From “Baby Boom” in 1987 to “I Don’t Know How She Does It” just last year, we’ve long been obsessed with how women do—and, more often, don’t—“it all,” which is assumed to mean, for them, a successful career and a happy, healthy family. But as the newest cover article in The Atlantic points out, this question has too often been seen as an individual one. While dressed in controversial framing—referencing “having it all,” an unhappy-looking baby in a briefcase—author Ann-Marie Slaughter successfully turns our attention from the isolated “failings” of women who can’t swing both a high-powered career and raising kids to why society and our economy make this impossible.

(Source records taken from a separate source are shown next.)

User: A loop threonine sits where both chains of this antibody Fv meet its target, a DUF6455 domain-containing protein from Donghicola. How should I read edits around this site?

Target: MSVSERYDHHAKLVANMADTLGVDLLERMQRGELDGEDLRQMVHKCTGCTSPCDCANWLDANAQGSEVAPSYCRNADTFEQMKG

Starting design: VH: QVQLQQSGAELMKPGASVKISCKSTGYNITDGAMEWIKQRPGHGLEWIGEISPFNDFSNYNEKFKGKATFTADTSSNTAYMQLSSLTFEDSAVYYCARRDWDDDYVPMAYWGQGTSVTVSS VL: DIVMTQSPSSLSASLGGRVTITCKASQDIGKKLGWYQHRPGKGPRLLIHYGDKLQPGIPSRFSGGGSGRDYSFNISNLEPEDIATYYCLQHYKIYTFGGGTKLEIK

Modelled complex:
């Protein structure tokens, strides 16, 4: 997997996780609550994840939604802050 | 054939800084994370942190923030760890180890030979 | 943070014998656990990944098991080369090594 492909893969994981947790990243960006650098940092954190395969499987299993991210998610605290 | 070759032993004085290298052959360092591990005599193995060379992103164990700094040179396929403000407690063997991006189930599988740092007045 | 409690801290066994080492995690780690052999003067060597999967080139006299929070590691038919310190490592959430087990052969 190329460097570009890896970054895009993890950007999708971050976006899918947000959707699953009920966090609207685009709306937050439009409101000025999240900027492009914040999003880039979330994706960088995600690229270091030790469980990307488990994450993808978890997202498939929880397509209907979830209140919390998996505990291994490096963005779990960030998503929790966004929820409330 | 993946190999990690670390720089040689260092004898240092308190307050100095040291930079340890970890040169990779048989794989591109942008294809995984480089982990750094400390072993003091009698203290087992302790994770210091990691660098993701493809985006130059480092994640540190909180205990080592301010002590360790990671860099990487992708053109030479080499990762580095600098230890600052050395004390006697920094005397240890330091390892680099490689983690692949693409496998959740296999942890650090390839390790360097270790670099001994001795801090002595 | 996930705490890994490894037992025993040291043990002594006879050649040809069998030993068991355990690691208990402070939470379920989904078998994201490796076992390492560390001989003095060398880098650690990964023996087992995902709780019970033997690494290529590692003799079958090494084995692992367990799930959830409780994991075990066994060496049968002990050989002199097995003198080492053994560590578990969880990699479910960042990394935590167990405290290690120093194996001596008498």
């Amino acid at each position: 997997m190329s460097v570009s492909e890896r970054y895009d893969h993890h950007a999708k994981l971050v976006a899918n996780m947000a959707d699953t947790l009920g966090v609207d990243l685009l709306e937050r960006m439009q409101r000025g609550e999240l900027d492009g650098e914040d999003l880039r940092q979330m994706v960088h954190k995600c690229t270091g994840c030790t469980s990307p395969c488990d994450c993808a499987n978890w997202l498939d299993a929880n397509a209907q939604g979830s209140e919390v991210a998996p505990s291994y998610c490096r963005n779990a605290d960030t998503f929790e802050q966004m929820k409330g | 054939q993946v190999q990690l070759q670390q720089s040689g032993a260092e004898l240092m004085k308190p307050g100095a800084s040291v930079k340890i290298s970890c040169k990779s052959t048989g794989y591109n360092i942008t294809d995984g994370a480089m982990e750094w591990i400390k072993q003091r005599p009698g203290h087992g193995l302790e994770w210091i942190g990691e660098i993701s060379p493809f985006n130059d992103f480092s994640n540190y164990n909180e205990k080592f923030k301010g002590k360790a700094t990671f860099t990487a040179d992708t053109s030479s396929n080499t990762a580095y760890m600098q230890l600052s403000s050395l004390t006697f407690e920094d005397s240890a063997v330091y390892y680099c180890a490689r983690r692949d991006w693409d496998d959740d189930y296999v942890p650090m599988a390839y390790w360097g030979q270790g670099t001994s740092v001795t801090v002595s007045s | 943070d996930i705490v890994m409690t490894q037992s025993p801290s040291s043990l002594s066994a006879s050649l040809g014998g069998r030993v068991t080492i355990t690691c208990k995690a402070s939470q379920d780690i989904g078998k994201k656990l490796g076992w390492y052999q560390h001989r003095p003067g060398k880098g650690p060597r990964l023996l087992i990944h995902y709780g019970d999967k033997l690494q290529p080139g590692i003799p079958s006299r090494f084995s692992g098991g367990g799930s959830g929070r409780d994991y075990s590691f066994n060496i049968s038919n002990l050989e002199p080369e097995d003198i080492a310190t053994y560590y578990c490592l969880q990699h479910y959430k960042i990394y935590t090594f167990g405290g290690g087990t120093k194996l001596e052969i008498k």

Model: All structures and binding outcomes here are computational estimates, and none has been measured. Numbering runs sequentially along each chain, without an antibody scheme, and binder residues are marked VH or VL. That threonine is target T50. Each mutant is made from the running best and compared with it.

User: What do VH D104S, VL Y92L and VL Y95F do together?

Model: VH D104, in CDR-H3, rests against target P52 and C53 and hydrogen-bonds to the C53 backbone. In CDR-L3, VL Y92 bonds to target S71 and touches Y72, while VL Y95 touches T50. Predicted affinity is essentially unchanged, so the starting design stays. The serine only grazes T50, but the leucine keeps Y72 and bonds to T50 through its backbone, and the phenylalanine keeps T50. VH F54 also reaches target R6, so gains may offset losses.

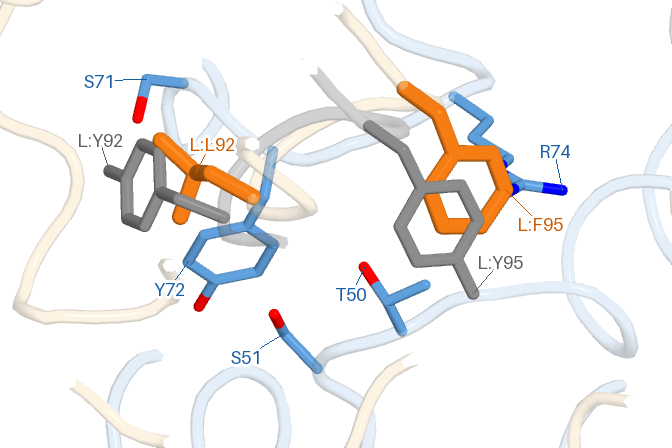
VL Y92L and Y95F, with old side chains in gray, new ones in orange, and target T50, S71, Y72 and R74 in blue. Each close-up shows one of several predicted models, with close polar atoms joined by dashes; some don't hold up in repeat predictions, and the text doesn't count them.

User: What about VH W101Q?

So how do we challenge and ultimately change the structures that make women feel they have choose between work and home life? That’s where Slaughter’s structural argument stops short. While she envisions more women at the top, changing workplace cultures and policies, she fails to see the discrimination that still keeps them from reaching those lofty ranks. And her solutions also stop short of taking on larger, deep-rooted problems. While she begins a good conversation, she doesn’t quite take it all the way through to real change.

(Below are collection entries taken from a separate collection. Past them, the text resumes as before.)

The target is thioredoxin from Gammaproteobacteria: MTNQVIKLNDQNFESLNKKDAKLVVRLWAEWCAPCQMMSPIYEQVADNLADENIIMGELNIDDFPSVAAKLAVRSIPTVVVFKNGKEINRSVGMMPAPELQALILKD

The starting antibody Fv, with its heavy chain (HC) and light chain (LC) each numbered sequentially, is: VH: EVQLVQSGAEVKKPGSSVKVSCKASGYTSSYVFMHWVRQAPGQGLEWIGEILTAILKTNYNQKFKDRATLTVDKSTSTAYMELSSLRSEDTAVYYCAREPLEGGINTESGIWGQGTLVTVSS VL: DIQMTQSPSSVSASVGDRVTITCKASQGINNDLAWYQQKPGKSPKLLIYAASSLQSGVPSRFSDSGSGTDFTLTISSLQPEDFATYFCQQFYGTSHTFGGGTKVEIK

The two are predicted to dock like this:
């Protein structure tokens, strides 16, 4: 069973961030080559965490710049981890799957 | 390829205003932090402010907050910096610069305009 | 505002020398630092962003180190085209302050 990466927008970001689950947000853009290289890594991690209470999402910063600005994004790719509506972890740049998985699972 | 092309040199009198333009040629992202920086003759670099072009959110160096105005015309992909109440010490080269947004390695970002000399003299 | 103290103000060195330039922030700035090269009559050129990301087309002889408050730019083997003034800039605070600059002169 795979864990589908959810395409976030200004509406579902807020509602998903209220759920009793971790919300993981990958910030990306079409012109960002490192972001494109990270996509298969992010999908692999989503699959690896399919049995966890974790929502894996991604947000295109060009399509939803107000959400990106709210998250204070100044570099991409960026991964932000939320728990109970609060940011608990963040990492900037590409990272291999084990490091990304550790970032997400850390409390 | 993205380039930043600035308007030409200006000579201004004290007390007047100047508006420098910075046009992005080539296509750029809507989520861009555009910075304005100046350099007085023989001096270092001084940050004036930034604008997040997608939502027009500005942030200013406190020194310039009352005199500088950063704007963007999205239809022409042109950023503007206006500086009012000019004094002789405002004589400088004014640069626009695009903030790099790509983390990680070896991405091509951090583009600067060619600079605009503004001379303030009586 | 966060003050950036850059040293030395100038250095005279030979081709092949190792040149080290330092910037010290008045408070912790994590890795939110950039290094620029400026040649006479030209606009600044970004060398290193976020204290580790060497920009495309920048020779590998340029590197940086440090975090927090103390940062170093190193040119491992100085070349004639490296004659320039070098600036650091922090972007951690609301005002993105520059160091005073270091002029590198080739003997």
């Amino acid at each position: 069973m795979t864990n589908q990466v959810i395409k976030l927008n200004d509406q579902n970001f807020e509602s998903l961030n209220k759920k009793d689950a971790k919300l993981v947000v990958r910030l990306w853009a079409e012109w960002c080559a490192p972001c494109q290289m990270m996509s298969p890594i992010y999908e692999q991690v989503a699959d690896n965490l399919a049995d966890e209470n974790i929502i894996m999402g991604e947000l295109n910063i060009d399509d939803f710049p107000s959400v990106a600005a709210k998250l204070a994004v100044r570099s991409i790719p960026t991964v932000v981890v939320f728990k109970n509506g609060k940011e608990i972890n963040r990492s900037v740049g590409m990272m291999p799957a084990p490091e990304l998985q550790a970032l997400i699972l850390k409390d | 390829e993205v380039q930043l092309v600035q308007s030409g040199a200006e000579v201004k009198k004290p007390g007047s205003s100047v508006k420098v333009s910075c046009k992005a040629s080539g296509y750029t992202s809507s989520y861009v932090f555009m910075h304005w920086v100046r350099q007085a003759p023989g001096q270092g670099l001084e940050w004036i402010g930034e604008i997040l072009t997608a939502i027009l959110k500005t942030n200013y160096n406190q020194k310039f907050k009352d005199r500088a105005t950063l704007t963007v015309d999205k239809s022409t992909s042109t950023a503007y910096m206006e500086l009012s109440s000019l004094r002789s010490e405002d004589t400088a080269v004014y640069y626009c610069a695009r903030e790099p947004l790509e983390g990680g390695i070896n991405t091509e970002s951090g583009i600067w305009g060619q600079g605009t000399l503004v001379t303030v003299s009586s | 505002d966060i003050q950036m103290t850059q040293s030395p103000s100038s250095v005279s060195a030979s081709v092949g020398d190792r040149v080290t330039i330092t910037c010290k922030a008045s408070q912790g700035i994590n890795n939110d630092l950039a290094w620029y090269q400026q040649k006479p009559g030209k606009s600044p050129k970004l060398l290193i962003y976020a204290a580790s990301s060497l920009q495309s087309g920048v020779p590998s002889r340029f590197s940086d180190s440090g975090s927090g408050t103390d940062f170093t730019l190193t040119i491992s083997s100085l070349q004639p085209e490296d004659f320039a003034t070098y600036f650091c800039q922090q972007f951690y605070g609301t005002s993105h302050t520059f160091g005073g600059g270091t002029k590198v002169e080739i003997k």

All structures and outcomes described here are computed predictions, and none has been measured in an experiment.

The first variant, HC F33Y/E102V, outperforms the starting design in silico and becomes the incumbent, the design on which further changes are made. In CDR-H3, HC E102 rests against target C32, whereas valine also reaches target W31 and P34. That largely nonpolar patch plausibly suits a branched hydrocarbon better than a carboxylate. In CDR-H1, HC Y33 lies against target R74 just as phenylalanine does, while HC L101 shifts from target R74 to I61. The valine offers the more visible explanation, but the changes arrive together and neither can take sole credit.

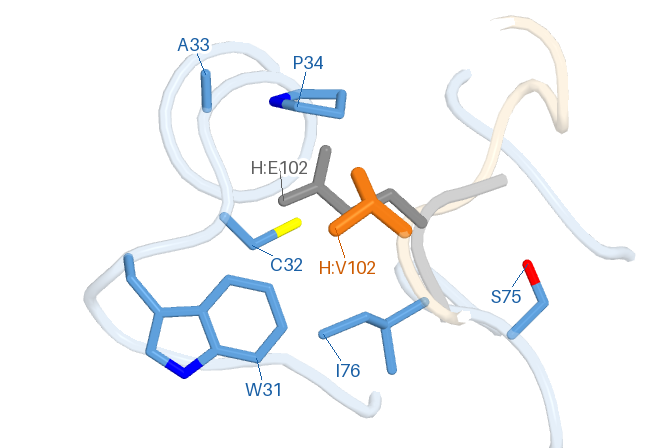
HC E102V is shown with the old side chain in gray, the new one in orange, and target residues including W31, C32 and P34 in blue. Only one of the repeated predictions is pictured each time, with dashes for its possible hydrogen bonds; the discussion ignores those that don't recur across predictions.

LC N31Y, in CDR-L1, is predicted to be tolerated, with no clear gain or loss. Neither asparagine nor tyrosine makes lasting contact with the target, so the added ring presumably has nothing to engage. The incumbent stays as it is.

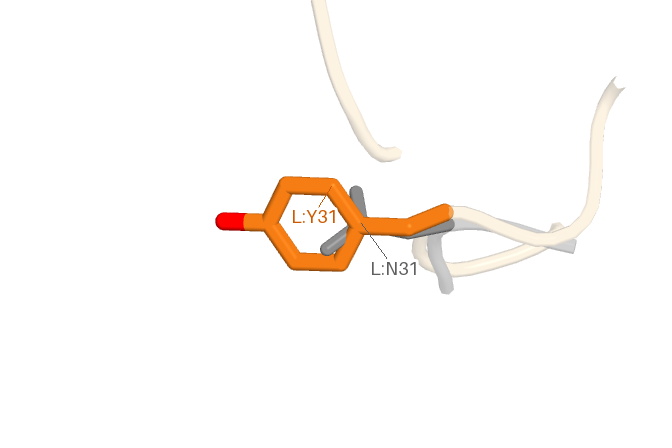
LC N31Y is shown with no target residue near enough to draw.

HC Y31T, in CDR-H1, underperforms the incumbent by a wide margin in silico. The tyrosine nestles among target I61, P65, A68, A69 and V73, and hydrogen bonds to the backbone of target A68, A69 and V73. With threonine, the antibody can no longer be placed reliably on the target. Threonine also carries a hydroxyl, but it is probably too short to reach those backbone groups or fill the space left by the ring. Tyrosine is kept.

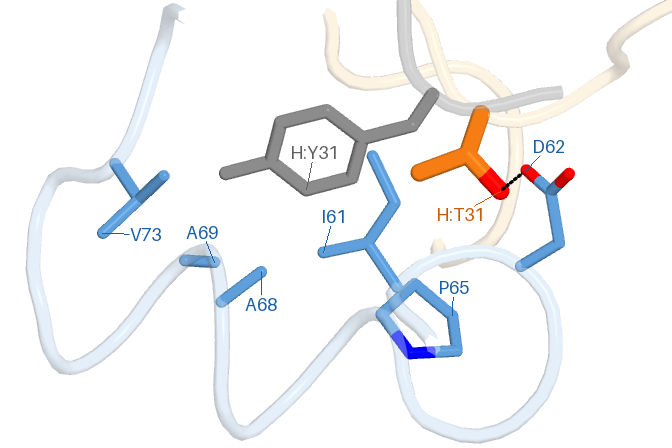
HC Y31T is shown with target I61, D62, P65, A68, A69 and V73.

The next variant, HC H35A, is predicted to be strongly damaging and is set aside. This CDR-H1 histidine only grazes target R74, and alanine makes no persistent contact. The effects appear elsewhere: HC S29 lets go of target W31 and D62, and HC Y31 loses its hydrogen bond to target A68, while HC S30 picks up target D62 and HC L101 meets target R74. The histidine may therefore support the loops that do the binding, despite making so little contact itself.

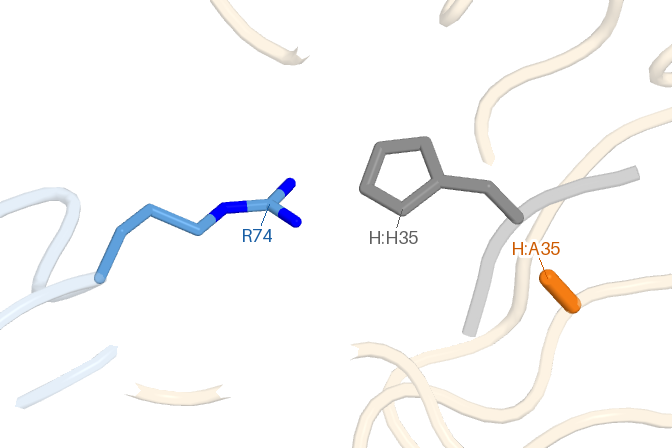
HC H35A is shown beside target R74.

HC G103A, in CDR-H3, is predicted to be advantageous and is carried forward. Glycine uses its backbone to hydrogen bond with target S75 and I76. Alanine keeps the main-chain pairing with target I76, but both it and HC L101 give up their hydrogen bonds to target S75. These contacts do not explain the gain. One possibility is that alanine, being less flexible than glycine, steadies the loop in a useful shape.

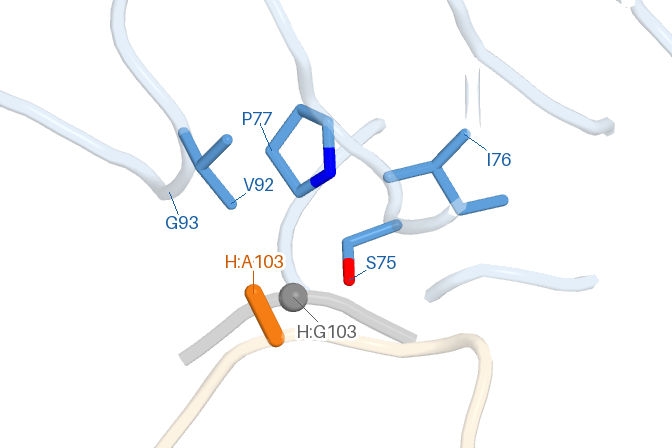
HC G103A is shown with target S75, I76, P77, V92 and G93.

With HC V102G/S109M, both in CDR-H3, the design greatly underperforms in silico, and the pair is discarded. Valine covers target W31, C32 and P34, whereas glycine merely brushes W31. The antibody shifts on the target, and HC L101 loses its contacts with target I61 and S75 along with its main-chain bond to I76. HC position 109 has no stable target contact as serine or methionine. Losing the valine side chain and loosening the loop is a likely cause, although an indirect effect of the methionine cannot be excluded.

It’s first important to acknowledge what subset of women Slaughter is talking about. She herself makes sure to note that she is writing for her demographic: “highly educated, well-off women who are privileged enough to have choices in the first place.… We are the women who could be leading, and who should be equally represented in the leadership ranks.” And it’s also these women that Slaughter sees as integral to creating the change we need. “The best hope for improving the lot of all women…is to close the leadership gap: to elect a woman president and 50 woman senators; to ensure that women are equally represented in the ranks of corporate executives and judicial leaders,” she writes. “Only when women wield power in sufficient numbers we will create a society that genuinely works for all women.”
But she rightly points out that “very few women reach leadership positions.” Quoting Sheryl Sandberg, she notes that there are only nine heads of state who are women out of 190 around the world, the world’s parliaments are only 13 percent female and just about 15 percent of top jobs in the corporate sector are held by women. So why can’t we move up? Slaughter is rightly skeptical of the Sandbergian theory that it’s because of “insufficient commitment” from these women. The numbers are too low, and that just gets back to blaming women for their supposed failures. Slaughter’s explanation is that many of the women who make it to the top, particularly in politics, are “superwomen,” earning Rhodes scholarships and Nobel Prizes before even getting there, a standard far too high for most talented women to live up to. She also points out that while men in these top positions enjoy career success and a thriving family life, it seems to elude the women who make it there.

That’s likely true. Women have to overachieve just to reach par with men. They are also penalized for having families in ways that men are not. What this adds up to is discrimination, pure and simple. Yet Slaughter shies away from calling out the political and corporate structures that keep women out. Research done by Catalyst shows that in business professions, at fault isn’t a leaky pipeline in which women opt out of careers to care for their families. Given that half of middle management is female, yet women account for only 16 percent of board seats on Fortune 500 companies and 3.6 percent of CEOs, this is instead a blocked pipeline that won’t move them up. As Ilene Lang, president and CEO of Catalyst, previously told me, “Often women get stuck having to prove themselves over and over again. That’s a block; they’re not going up.”
There’s discrimination in the political realm too. Researchers recently pinpointed the seven major reasons women don’t run for office, and among them is the fact that they are less likely than men to receive the suggestion that they should even try. Things aren’t easy even if they do make it into office, though. They are perceived as more vulnerable, regardless of their margin of victory when elected, and therefore end up having more competition when running for re-election and a harder time raising money.
Given that Slaughter doesn’t spend time thinking about this structural discrimination, her solutions also ignore it. She has some insightful ideas about how technology can help the workplace better adapt to the reality of people’s lives, particularly parents’, and give them more flexibility. She calls for “changing the ‘default rules’ that govern office work—the baseline expectations about when, where and how work will be done.” But there’s no suggestion as to how we make firms take up that cause. “Slowly, change is happening,” she says. But that seems to be at a snail’s pace. What’s going to motivate widespread adoption? If the answer is that more women will take jobs higher up in these companies, the clogged pipeline makes hope for that option seem dim.
She also teeters on the edge of falling into the self-blame trap that she so wants to climb out of. Two of her big solutions focus more on women’s attitudes than the society around them. She calls on women to redefine success and happiness and to push for those around them to do the same. But while it is likely more emotionally healthy to have your ideas about those goals better aligned with the reality of your life, that doesn’t lead to others holding the same view. You may think it’s worth taking some time off to spend with your children, but that doesn’t stop the likelihood that your earning power will decrease because of it. Your role model may shift from childless Condoleezza Rice to First Lady and first mother Michelle Obama, but your employer might not share your affections.
Slaughter’s article certainly starts the conversation in a useful framework. But it takes more than framing the question to get us to real answers. To find those answers, we’ll have to put the spotlight on the structural barriers women continue to face in politics and the workplace.